A new study has developed the first images of the physical changes in brain cells thought to underlie memory thus linking memory loss to cognitive disorders.
Earlier studies have established that a physiological effect known as long-term potentiation (LTP) encodes everyday forms of memory.
In neuroscience, LTP is an increase in the strength of a chemical synapse that lasts from minutes to several days. It is widely considered one of the major mechanisms by which memories are formed and stored in the brain.
The study was conducted by a team of researchers led by Christine M. Gall and Gary Lynch at the University of California, Irvine.

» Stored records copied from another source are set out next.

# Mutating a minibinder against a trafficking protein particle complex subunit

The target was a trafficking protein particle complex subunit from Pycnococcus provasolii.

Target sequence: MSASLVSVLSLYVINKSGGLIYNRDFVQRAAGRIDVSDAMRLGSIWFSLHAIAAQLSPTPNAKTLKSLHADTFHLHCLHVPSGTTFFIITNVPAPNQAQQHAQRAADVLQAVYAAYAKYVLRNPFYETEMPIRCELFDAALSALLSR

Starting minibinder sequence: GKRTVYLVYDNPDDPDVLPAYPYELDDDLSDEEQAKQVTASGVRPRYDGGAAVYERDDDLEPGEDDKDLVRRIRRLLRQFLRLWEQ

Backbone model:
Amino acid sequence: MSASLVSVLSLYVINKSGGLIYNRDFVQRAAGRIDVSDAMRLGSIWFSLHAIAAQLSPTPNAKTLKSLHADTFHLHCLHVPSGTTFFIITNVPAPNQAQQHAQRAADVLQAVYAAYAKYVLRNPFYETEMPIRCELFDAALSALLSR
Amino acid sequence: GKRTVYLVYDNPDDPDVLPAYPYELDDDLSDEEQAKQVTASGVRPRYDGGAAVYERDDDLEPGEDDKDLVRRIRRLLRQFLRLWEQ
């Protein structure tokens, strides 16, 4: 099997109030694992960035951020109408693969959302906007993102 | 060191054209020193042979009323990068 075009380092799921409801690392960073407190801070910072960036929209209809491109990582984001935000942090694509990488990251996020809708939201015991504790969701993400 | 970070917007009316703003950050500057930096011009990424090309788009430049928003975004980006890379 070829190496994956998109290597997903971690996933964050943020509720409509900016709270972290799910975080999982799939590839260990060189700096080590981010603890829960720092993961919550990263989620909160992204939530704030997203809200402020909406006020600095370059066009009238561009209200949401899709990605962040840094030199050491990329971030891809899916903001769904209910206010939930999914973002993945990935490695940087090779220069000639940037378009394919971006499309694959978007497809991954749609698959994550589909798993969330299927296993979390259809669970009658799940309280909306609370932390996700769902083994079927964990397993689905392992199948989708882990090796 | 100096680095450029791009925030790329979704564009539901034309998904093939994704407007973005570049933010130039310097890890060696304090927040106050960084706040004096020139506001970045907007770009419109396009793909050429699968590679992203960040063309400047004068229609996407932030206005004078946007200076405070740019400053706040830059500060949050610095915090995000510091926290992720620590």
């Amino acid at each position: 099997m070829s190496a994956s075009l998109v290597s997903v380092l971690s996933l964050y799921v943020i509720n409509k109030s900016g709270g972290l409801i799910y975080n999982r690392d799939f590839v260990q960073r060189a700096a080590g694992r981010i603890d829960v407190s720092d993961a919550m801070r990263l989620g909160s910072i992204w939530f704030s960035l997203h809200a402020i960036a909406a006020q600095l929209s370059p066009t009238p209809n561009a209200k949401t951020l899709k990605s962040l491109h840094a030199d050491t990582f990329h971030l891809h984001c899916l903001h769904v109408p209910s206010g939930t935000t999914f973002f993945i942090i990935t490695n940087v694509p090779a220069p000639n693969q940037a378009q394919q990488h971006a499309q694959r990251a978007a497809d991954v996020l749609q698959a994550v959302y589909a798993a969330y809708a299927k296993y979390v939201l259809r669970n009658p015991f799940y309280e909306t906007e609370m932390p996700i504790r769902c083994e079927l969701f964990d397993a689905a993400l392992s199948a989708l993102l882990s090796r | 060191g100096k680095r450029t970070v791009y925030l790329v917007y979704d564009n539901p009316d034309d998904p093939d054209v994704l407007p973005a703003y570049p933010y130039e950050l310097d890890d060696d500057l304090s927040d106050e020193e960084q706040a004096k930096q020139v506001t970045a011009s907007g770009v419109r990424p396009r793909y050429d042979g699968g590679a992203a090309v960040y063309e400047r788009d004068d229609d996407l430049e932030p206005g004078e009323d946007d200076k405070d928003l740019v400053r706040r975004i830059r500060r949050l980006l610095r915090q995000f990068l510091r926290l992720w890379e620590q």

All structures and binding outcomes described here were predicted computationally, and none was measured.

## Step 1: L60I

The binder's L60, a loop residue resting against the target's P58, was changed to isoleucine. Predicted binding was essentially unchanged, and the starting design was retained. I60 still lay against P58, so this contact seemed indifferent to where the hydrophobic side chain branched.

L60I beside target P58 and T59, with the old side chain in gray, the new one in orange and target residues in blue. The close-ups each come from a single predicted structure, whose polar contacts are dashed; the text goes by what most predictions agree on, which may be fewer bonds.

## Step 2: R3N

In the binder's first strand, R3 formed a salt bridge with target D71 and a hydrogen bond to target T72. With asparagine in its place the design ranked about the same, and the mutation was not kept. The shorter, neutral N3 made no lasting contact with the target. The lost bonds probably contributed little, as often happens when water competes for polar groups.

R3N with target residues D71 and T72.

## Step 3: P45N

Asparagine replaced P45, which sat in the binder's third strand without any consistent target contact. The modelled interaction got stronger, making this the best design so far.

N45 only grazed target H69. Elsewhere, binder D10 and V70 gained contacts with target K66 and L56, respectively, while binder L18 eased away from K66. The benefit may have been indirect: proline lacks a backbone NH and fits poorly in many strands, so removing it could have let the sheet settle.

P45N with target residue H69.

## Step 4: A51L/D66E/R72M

As part of the study, researchers collected brain tissues from rats and mice, which was kept alive in specially constructed equipment and induced LTP by stimulating synapses with a rhythm known to be critical to memory formation.
The brain slices were then sectioned and stained with one antibody that attaches to activated proteins involved with LTP and a second one that labels synapses. Newly developed microscopic methods were used to visualize and measure synapses that had both antibodies attached.
Researchers found with the images that the size and shape of synapses were changed by LTP.
It was shown how LTP deficiencies accompany the memory loss seen during the early stages of Huntington's disease, an incurable neurodegenerative disease characterized by disturbances to memory and learning.
"The way is now open to mapping where in the brain memories are laid down. Seeing memory-related physical changes to synapses means that we can at last use mouse models to test if the effects of retardation, aging and various cognitive disorders involve a specific, long-suspected defect in the connections between cortical neurons," Lynch said.
Scientists also found that LTP structures encoding memory were defective in mouse models of Huntington's disease. They discovered that these synaptic defects could be fully reversed through treatment with a brain growth factor released at synapses.
Ampakines, a new class of drugs developed by researchers that is currently in clinical development for Alzheimer's disease and ADHD, increase the levels of this growth factor and potentially emerge as a therapy for the cognitive problems associated with Huntington's.
The findings of the study were published in the May issue of the Journal of Neuroscience.